ABOUT THIS TASK.
All lines in the records below that hold "sits" are to be shown.

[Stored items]
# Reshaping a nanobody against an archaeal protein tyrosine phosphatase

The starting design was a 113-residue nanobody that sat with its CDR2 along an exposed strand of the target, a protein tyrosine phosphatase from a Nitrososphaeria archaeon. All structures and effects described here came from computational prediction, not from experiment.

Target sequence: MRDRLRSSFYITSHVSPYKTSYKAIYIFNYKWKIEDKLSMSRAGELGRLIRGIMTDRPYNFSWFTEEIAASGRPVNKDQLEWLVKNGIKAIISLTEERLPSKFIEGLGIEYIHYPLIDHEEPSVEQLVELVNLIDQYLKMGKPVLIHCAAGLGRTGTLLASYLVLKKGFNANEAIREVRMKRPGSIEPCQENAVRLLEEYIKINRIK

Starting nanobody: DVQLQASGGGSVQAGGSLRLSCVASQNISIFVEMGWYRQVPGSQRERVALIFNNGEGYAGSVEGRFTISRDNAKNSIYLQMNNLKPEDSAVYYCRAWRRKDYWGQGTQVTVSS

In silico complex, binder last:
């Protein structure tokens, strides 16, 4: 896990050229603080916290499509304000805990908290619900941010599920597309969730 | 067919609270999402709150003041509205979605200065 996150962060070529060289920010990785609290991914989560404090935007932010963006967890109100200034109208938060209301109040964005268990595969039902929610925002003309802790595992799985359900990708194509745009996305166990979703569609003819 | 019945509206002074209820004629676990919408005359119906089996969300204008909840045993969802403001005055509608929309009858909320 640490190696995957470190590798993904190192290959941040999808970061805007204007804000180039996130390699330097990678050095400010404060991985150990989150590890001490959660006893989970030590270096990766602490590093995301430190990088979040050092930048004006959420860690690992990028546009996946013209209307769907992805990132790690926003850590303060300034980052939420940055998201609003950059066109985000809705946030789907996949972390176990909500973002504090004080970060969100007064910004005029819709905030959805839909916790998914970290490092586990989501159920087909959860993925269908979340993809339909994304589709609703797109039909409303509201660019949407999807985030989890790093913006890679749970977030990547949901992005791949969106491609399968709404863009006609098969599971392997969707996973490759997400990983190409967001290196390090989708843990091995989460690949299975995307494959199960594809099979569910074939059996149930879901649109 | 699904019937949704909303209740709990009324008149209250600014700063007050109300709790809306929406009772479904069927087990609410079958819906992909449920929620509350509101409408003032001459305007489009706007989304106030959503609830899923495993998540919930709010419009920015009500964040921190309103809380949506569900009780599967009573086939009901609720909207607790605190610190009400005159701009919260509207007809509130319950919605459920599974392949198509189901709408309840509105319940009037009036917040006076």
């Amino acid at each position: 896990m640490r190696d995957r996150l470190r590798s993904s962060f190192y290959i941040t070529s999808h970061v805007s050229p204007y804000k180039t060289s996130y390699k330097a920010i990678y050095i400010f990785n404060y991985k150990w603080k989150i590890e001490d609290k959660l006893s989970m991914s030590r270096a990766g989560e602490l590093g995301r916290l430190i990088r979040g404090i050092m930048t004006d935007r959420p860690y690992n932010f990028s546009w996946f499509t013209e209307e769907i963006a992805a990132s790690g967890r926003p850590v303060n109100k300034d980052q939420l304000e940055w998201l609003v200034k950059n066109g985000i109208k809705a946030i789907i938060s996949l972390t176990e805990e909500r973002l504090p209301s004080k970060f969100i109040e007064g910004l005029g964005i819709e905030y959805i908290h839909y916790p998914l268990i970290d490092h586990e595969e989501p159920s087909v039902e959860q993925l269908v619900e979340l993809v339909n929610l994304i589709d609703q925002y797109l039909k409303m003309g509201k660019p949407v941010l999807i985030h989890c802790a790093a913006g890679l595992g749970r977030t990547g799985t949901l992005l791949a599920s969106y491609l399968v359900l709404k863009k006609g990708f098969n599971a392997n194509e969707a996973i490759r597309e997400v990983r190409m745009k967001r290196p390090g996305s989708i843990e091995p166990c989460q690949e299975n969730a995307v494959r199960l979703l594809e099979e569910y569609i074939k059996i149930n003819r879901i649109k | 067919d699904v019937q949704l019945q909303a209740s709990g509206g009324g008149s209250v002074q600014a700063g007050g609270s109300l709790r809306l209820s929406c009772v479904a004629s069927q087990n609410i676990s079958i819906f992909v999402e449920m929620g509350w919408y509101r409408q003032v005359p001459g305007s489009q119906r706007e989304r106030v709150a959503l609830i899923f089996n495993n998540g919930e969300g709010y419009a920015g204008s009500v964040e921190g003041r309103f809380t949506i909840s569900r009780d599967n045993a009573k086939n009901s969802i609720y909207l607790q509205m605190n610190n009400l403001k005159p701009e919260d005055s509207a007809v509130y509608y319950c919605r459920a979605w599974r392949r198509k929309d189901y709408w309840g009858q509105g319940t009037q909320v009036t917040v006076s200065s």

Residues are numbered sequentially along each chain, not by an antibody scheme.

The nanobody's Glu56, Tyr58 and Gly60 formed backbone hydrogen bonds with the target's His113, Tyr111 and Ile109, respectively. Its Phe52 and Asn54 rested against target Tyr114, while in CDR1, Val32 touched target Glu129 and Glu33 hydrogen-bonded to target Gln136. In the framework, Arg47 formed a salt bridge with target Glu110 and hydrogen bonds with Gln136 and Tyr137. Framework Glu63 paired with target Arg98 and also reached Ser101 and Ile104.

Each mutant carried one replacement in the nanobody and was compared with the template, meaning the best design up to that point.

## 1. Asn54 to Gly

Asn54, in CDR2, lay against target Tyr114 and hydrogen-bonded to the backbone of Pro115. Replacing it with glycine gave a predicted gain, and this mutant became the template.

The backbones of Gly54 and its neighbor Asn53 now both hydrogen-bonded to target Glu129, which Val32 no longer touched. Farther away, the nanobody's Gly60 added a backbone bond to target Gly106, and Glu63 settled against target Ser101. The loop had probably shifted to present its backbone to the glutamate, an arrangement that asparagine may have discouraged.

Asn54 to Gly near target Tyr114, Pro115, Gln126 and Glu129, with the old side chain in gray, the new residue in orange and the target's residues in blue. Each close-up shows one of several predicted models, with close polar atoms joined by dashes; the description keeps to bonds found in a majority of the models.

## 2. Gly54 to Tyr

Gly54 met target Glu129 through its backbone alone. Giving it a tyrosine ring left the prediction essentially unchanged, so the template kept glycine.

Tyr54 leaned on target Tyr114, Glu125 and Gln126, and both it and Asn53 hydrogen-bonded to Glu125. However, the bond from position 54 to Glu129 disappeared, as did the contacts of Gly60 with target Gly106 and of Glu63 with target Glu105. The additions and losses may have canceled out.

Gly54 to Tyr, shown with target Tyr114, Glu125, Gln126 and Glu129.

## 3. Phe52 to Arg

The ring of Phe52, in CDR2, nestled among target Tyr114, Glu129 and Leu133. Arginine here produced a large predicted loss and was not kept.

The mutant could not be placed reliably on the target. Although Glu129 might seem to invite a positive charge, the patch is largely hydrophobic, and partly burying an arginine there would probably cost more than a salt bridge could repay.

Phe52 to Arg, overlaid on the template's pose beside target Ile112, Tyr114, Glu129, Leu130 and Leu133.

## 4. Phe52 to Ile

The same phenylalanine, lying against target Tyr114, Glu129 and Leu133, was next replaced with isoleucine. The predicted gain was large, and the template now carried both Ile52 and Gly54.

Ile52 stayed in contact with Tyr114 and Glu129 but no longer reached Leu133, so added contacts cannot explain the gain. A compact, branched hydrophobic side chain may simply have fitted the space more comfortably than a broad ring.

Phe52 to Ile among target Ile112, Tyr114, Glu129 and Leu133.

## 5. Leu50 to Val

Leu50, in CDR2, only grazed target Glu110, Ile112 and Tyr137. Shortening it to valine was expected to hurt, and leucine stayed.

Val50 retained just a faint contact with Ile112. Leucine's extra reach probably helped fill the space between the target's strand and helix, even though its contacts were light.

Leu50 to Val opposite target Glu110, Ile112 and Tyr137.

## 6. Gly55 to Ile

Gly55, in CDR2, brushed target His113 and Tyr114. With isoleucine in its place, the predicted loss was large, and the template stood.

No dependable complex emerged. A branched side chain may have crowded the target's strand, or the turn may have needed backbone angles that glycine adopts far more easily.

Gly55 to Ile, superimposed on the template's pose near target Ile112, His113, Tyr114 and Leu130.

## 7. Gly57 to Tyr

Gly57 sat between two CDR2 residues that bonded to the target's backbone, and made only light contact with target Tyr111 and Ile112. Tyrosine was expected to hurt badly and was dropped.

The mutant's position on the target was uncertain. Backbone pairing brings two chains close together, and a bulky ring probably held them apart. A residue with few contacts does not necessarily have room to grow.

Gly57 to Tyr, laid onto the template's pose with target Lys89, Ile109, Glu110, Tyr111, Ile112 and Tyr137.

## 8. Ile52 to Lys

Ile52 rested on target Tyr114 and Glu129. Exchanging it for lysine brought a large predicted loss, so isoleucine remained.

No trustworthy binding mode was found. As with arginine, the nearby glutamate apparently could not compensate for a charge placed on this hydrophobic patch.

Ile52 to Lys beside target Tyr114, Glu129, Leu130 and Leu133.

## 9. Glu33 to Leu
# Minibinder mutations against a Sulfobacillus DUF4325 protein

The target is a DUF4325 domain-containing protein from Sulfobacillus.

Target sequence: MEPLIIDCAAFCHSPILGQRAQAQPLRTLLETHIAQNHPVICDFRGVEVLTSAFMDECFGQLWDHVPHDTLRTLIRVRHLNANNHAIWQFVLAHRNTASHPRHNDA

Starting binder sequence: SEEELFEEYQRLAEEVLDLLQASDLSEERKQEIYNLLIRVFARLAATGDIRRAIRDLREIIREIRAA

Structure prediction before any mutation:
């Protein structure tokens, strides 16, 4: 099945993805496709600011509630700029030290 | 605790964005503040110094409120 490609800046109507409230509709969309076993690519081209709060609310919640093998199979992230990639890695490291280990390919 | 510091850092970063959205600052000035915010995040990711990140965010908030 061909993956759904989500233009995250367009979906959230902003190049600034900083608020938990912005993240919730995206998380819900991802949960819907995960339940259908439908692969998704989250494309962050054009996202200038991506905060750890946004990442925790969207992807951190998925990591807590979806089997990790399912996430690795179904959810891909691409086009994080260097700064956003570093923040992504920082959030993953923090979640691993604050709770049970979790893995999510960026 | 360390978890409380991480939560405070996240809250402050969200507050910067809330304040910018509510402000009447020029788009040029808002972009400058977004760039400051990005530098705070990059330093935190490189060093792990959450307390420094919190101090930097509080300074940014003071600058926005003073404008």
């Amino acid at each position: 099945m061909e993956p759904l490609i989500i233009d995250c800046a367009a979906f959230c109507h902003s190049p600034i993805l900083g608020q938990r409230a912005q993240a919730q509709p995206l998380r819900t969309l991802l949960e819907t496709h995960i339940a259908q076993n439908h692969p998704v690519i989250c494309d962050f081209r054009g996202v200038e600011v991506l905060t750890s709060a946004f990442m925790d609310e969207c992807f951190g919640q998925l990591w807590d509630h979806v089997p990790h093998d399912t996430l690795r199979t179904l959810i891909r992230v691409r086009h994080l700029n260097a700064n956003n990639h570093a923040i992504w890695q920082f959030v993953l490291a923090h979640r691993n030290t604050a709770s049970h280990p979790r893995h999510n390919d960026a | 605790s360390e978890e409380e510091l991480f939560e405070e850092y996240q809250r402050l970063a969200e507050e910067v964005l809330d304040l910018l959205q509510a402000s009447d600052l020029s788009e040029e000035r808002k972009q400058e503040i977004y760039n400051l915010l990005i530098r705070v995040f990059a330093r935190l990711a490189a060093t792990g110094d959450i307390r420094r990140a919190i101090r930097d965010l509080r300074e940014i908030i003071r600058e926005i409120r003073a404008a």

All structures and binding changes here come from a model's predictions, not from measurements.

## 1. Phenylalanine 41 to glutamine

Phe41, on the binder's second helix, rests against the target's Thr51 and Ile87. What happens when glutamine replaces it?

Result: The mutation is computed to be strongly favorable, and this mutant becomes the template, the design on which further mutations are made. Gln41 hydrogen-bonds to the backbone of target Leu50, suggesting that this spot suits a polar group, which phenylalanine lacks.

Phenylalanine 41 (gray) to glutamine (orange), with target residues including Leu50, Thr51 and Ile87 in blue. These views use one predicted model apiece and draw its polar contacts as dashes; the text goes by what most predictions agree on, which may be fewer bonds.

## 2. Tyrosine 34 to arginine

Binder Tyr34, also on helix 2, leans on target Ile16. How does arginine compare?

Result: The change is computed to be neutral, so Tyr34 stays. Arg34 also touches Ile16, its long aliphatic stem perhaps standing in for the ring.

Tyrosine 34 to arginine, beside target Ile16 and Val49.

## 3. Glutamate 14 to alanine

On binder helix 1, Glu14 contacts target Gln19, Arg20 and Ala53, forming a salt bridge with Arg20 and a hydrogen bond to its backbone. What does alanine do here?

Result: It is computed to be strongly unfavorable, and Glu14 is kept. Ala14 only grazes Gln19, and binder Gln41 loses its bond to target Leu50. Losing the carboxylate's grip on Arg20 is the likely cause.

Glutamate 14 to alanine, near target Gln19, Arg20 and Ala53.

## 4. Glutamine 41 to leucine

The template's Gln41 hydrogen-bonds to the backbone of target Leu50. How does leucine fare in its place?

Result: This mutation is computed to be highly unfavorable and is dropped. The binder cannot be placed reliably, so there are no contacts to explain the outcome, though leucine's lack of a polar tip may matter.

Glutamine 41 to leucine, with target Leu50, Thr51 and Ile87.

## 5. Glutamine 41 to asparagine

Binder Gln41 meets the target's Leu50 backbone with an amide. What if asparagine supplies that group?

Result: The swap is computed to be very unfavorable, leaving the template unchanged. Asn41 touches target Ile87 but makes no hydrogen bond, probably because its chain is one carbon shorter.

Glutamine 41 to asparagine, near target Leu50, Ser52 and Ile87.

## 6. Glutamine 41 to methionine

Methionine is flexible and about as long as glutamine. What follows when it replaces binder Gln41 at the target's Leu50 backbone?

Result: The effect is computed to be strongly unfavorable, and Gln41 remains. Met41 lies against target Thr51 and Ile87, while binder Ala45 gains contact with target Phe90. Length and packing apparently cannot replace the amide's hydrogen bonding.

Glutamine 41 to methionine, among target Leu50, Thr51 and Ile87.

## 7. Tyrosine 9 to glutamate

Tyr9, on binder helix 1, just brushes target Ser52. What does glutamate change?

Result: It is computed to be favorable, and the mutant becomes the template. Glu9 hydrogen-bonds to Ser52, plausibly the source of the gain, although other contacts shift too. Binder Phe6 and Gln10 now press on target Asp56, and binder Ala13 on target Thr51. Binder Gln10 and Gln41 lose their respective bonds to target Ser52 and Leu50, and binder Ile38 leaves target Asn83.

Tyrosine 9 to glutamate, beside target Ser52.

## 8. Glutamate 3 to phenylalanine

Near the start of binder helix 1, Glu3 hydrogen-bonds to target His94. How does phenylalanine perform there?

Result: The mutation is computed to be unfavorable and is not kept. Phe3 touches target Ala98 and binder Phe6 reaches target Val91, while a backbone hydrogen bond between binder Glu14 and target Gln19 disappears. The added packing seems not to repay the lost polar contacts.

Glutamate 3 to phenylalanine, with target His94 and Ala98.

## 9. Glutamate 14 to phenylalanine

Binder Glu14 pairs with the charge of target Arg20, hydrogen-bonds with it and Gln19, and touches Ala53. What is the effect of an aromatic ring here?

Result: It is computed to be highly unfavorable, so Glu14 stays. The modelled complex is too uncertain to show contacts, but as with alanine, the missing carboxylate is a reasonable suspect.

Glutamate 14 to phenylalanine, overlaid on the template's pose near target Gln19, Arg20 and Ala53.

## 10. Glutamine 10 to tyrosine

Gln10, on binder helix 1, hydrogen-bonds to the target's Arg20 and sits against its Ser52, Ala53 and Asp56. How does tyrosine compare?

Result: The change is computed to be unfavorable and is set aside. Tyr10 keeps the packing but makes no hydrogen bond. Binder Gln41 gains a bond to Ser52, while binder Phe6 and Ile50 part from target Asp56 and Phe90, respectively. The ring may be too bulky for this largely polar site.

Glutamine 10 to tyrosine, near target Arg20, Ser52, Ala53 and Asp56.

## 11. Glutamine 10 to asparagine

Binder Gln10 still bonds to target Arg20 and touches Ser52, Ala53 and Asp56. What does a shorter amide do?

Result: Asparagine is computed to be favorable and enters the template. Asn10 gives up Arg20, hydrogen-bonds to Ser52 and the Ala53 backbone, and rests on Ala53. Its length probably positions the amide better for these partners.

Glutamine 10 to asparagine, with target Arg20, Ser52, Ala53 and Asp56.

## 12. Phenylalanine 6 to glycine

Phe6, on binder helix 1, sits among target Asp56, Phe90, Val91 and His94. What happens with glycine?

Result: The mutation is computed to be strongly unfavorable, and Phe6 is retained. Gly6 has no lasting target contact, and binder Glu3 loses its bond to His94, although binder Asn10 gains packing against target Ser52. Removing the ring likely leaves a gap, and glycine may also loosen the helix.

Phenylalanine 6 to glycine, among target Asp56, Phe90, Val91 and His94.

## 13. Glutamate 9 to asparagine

WRITTEN SOLUTION.
Gln10, on binder helix 1, hydrogen-bonds to the target's Arg20 and sits against its Ser52, Ala53 and Asp56. How does tyrosine compare?
Phe6, on binder helix 1, sits among target Asp56, Phe90, Val91 and His94. What happens with glycine?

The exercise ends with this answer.